Human pluripotent stem cells (hPSCs) and their derivatives represent the only research tool to study human development. As such, these cells allow us to study the progression of diseases at the cellular level in a dish, probe how specific genetic defects contribute to the myriad of developmental and birth defects, and generate the “raw material” for the development of cell-based therapies of presently incurable diseases, such as cancer, cardiovascular disease, and neurodegenerative disorders. However, our understanding of the basic mechanisms underlying stem cell biology is incomplete, and the processes by which individual cells organize each other to give rise to the complexity of multi-cellular life remain mysterious.

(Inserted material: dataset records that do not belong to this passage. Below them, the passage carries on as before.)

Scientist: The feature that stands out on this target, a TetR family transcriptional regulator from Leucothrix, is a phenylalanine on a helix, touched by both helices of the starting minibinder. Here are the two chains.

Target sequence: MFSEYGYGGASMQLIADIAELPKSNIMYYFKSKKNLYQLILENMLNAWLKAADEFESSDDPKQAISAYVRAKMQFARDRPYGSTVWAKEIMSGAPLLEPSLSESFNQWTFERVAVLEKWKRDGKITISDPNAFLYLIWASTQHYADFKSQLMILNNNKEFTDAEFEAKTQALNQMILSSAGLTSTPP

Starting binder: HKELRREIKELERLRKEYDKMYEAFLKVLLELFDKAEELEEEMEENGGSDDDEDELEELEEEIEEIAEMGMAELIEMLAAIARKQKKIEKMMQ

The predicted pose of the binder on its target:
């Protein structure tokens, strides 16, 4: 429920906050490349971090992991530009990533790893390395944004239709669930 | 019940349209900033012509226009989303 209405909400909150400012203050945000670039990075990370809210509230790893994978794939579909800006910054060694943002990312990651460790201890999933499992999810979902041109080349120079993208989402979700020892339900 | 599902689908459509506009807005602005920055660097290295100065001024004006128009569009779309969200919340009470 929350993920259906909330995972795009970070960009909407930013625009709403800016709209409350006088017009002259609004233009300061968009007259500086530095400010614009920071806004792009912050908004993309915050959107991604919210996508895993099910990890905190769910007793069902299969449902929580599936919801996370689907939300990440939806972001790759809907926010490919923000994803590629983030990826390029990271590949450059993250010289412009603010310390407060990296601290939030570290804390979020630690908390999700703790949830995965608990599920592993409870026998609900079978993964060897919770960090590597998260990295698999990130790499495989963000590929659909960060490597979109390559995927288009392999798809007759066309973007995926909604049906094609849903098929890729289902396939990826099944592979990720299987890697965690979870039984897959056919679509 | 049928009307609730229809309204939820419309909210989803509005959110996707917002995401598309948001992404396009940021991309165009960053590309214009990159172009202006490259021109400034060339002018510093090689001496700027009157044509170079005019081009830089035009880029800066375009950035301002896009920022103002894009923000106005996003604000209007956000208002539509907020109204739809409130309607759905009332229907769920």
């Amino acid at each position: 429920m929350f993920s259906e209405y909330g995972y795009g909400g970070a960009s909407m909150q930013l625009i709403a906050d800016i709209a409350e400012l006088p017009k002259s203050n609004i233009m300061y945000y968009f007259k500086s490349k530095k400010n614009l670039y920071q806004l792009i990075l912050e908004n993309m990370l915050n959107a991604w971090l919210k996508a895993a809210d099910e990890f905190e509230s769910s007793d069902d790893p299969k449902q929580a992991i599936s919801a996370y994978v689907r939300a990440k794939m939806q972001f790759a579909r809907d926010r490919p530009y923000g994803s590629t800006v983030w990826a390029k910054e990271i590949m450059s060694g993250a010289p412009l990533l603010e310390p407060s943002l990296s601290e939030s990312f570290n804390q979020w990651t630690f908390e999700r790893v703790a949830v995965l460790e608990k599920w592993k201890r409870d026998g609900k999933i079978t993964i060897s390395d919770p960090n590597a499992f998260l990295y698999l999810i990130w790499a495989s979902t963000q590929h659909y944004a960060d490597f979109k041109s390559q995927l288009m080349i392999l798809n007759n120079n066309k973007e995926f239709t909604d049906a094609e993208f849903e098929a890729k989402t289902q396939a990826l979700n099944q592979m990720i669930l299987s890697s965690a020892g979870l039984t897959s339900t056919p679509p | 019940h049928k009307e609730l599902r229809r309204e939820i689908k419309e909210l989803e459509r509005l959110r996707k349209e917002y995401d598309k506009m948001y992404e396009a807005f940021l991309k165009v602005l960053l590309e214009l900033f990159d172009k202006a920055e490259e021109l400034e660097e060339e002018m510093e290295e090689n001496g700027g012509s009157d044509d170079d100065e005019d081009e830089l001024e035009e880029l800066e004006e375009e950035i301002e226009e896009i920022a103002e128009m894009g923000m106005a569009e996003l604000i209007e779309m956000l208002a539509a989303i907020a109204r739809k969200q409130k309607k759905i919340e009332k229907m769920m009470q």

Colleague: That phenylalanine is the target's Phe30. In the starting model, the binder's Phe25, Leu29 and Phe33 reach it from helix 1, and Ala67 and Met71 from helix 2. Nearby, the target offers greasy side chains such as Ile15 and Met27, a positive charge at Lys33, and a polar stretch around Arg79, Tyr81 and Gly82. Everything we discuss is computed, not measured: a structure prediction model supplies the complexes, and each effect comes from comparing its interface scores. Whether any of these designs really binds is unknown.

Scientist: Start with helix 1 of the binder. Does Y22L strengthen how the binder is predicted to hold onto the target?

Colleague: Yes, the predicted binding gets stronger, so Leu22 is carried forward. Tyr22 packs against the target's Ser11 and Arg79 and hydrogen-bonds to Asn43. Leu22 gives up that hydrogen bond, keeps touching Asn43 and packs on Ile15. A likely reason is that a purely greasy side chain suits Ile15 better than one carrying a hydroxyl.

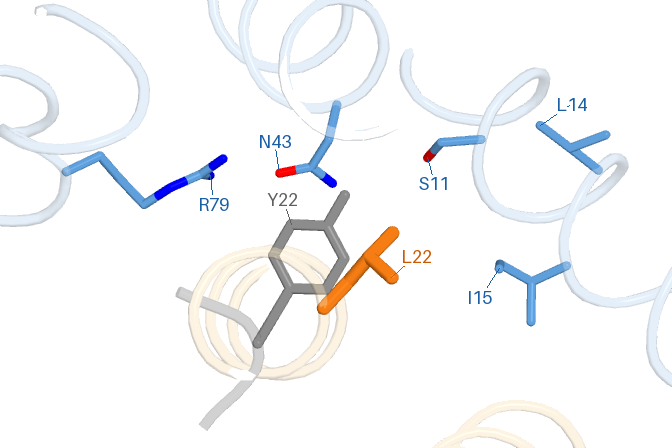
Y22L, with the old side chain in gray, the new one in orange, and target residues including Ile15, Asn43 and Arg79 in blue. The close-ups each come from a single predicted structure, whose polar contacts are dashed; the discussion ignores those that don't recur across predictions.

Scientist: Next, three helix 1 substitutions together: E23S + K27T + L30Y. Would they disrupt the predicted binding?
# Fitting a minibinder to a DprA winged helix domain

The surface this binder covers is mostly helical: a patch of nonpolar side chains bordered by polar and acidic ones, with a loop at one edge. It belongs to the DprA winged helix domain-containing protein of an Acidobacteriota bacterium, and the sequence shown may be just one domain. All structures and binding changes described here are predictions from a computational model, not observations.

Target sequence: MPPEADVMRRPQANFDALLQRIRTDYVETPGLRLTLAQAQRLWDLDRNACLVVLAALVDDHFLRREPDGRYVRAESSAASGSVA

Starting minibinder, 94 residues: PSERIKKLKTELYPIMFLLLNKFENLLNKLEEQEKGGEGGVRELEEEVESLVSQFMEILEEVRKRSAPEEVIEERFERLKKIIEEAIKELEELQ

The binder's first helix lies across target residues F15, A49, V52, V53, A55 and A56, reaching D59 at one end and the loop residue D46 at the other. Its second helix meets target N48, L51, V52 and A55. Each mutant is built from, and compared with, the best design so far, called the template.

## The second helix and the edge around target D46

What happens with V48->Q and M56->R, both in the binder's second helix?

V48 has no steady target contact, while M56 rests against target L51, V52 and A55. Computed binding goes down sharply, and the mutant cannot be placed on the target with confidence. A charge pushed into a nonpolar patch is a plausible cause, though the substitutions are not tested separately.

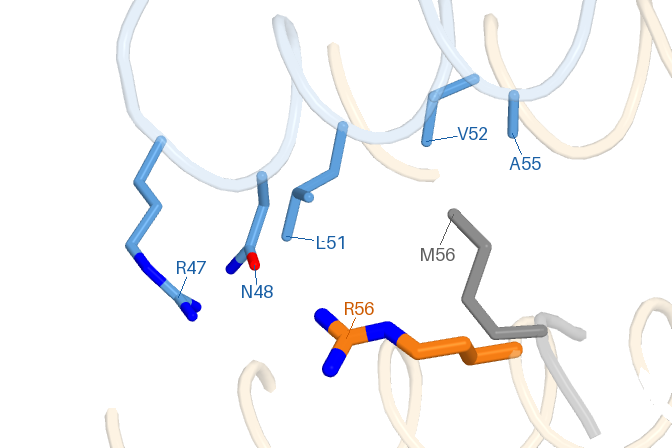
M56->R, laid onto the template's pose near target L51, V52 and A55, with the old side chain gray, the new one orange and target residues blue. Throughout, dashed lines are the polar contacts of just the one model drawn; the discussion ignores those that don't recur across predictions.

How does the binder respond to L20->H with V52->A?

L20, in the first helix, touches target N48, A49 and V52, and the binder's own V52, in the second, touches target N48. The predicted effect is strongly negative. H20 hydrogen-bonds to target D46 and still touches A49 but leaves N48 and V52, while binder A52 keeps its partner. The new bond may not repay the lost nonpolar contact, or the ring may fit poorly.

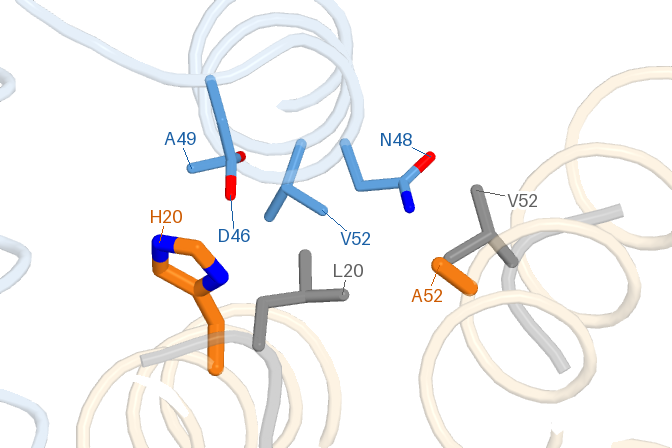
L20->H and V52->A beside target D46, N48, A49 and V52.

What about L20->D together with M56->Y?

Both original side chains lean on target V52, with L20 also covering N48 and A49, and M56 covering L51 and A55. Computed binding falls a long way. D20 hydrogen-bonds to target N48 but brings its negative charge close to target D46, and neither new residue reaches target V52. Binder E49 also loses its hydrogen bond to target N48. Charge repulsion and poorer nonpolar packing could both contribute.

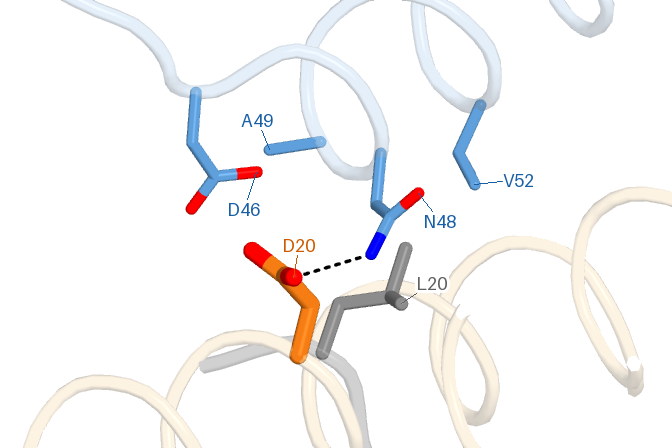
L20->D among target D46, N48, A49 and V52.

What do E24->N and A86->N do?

At the heart of embryonic development, and hence stem cell biology, lies an intricate process of cell communication. Individual cells produce and release signals, known as growth factors, that instruct neighboring cells to assume specific behaviors and properties. Wnt proteins represent a major class of growth factors with potent effects on stem cells and developmental processes. We have examined the role of these Wnt proteins in hPSCs and their derivatives, including neural stem cells, a cell type that can generate many of the cells found in the central nervous system. The goal of this research project was to gain a better understanding of these WNT growth factors so that we can apply them to affect stem cell behavior. Identifying the mechanisms by which Wnt proteins act has allowed us to contribute valuable tools and protocols for the manipulation of hPSC and neural stem cells into mature cell types suitable for cell replacement therapies and disease modeling.
With a rise in life expectancy to over 80 years an increased number of people are suffering from age-related diseases, such as cancer and neurodegenerative disorders. Current medical treatments do not cure such diseases. Recent advances in the study of hPSCs have provided the opportunity to develop novel cell replacement therapies for the treatment of many such diseases. Development of novel cell-based therapies will also overcome the inadequacy of conventional drug-based treatments. A major challenge in the study and use hPSCs is to develop robust methods for the directed differentiation of hPSC into functionally mature cell types suitable for therapeutic applications. Our research has been aimed at gaining a better understanding of how to manipulate hPSCs and neural stem cells. The research has led to fundamental insights into hPSC biology and produced protocols and reagents of critical importance in regenerative medicine. In addition, this research has broad benefits to sceintists with a wide spectrum of interests. The research has provided not only the foundation for the scientific advances in regenerative medicine to improve health, but also technology advancement and financial profit for the people of California.